Dataset items
* * * *
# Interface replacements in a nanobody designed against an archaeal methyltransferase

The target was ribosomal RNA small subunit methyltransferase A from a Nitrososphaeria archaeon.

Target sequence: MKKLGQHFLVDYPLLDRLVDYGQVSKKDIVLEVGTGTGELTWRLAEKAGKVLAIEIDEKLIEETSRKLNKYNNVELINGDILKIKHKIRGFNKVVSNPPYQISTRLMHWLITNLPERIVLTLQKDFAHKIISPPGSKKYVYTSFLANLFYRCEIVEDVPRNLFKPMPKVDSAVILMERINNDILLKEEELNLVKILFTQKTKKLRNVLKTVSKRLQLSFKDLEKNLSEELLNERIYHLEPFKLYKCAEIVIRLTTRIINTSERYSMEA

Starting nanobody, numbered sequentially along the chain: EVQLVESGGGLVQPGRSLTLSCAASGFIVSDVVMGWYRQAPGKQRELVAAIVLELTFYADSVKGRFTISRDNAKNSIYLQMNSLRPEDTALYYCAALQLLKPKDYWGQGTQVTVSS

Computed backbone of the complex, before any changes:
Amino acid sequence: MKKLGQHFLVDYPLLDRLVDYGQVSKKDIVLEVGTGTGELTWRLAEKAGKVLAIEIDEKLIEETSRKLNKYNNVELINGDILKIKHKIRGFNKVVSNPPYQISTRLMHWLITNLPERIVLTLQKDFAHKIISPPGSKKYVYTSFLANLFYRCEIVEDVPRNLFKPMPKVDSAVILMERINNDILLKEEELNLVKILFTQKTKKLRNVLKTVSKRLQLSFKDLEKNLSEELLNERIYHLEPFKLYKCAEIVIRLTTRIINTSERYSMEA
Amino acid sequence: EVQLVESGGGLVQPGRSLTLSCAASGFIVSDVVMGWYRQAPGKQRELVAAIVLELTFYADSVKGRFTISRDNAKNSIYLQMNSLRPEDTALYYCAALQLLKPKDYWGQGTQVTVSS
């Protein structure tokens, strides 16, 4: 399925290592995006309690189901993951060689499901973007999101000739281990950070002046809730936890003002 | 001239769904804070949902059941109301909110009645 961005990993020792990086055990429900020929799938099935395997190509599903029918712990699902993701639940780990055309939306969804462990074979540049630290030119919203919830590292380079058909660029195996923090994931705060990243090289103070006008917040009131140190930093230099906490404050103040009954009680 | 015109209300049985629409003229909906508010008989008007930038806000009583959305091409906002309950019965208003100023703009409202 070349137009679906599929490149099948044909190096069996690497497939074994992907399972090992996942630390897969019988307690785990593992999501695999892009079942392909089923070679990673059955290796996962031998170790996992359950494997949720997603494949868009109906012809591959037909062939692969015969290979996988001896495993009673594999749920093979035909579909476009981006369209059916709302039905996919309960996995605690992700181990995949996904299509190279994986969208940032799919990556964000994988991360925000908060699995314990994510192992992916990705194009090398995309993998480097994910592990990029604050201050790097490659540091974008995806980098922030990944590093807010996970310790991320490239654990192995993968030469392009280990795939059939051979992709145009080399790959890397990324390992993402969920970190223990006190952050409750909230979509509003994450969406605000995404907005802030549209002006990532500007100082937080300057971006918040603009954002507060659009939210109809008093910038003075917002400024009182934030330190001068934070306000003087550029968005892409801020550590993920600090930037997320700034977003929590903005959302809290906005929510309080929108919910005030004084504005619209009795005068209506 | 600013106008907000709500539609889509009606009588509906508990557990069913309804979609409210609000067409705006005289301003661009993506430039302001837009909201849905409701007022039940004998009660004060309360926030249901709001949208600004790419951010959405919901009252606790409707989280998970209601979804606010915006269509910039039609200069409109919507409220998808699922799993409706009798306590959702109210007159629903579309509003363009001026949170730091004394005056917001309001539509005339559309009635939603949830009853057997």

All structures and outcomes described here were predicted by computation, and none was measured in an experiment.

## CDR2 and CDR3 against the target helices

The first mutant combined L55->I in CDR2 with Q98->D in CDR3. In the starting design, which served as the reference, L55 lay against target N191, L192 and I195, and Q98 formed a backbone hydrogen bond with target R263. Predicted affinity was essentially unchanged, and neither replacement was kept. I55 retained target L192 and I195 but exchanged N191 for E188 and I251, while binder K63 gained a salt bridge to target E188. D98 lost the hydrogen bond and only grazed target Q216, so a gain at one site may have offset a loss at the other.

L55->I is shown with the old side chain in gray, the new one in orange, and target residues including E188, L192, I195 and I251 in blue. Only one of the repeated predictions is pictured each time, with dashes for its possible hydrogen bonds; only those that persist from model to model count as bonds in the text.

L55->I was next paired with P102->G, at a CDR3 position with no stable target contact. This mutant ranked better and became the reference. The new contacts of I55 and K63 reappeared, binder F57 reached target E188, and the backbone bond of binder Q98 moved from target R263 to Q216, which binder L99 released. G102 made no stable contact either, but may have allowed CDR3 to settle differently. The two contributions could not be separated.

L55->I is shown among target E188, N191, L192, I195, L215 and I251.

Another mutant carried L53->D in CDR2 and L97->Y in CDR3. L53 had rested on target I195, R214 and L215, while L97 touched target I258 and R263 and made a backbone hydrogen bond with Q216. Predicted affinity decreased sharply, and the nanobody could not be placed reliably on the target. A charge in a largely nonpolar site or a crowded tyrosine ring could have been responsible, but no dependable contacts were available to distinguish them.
* * * *
● WHAT YOU SHOULD DO
Nothing but the lines from the one with "L55->I is shown among" through the end of the data above should be reproduced, each exactly, both ends included.

● SOLUTION TO THIS PROBLEM
L55->I is shown among target E188, N191, L192, I195, L215 and I251.

Another mutant carried L53->D in CDR2 and L97->Y in CDR3. L53 had rested on target I195, R214 and L215, while L97 touched target I258 and R263 and made a backbone hydrogen bond with Q216. Predicted affinity decreased sharply, and the nanobody could not be placed reliably on the target. A charge in a largely nonpolar site or a crowded tyrosine ring could have been responsible, but no dependable contacts were available to distinguish them.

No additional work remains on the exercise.